Despidamos a ese padre parco, y aceptemos como madre a la poesía. Dejemos que esa literatura adolescente pierda el miedo a las emociones —la razón se ha sobrevalorado—, y que la cursilería deje de considerarse una forma menor, para empezar a estilizarla con altura.
La cursilería, que se ha asociado a la feminidad, es lo que le falta a esta literatura alimentada por machos. Hemingway ya se ha fosilizado. Busquemos la feminización de nuestra lengua.
Propongo revisar la cursilería y rescatar las cacofonías bien usadas. A practicar las aliteraciones, las anáforas, y abrazar los pleonasmos. A no asumir el neologismo como sinónimo de patología —como los manuales diagnósticos lo plantean—, sino de genialidad. A perder el miedo a los adjetivos, y marcarnos una meta más alta: aprender a usarlos. Que si nos hemos de tardar diciendo algo, tardémonos. Que extendamos la música de nuestro idioma. Que perdamos esa pretensión de lengua germana. Obliguémonos a que la demora de la enunciación valga la pena.

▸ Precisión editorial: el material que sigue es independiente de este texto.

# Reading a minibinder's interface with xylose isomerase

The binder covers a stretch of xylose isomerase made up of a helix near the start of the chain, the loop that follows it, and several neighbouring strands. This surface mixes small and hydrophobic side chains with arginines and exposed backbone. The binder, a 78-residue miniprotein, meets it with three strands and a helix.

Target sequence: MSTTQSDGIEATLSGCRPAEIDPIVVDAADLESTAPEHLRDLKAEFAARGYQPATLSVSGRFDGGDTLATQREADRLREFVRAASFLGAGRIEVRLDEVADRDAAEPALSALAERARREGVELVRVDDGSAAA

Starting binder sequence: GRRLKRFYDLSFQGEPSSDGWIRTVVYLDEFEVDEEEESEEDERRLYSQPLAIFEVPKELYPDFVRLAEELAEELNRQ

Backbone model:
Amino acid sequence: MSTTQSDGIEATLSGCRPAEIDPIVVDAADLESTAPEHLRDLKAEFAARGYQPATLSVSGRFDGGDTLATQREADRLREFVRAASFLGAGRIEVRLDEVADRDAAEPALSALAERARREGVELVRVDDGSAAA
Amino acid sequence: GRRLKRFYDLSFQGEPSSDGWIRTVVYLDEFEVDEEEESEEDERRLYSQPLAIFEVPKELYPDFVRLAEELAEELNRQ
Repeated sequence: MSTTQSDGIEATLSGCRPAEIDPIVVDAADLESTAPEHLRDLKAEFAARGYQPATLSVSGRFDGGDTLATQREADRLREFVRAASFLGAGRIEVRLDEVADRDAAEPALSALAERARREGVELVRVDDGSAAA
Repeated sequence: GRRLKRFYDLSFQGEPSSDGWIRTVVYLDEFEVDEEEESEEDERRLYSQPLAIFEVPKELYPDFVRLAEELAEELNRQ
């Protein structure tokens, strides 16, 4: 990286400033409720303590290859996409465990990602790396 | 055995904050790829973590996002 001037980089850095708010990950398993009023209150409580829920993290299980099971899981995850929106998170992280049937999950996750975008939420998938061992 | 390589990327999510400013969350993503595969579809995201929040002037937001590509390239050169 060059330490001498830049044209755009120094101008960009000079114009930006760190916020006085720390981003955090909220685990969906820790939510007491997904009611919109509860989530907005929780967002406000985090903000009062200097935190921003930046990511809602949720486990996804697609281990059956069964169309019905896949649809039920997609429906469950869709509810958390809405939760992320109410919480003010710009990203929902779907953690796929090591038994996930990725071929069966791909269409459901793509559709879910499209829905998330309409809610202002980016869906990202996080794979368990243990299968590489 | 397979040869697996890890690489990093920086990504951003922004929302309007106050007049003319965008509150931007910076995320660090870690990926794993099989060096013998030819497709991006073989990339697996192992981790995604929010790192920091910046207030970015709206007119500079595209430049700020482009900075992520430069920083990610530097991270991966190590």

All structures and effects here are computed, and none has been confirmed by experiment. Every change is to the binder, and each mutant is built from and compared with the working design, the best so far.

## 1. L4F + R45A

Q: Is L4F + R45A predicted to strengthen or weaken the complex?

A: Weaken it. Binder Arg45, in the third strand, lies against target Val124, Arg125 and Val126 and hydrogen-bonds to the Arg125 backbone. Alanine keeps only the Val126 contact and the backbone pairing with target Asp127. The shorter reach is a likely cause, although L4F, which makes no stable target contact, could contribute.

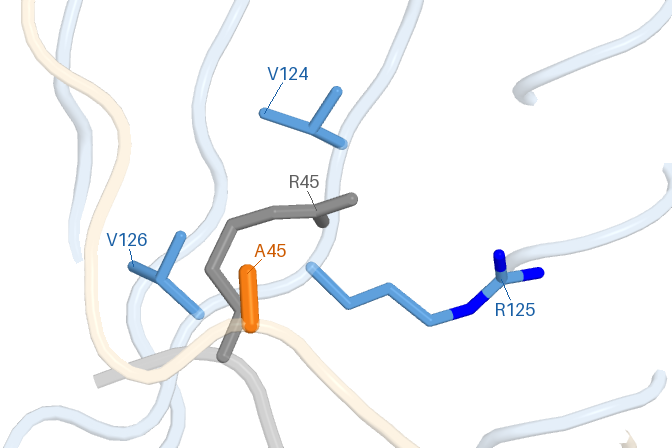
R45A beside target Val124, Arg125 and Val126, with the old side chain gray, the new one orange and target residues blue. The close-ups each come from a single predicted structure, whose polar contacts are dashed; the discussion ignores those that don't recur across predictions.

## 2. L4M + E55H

Y, sobre todo, rescatemos el humor. La grandeza del mismo Quijote, la obra que nos funda, es el humor. La posibilidad de decir lo que se quiera y como se quiera, burlándonos de nuestro fracaso ante el poder.
V
Mientras esta literatura se aburguesa, apuntando al norte, anquilosándose; pensemos en aquellos que reforman la lengua con una intención de saborear nuevas palabras, con un disfrute del idioma que una vieja tradición literaria no les permite.
Aquellos que toman una “caja” y la vuelven risa, que toman el “gonorrea” para contraerlo y convertirlo en vocativo, que toman el “parche”, ese que unía telas, para hacer de parchar un verbo de reunión. Porque la lengua se expande con las travestis y las señoras, los campesinos y pandilleros, los niños y los presos; quienes doman, moldean el idioma a su medida, y no al de la Academia. Remedar este placer por la lengua puede asomar nuevos horizontes para nuestra literatura.
Y con toda su paradoja, busco en el pasado alguna semilla que prometa germinación de futuro. Si he de inscribirme a una tradición quiero que sea la que Lope de Vega anota en su Arte nuevo de hacer comedias en este tiempo, y superar las normas del pasado buscando un nuevo camino. Arrastrar nuestra forma de contar historias a nuevos límites.
Las academias deben existir como apoyo, como búsqueda de conocimiento, no como yugo cultural. Ese afán de poner nombre a las cosas para reglamentarlas, para dominarlas y para ejercer poder sobre ellas es una fantasía autoritaria. Recordemos a Foucault: “Donde se ejerce el poder hay resistencia”. Esa resistencia tendría que ser la literatura.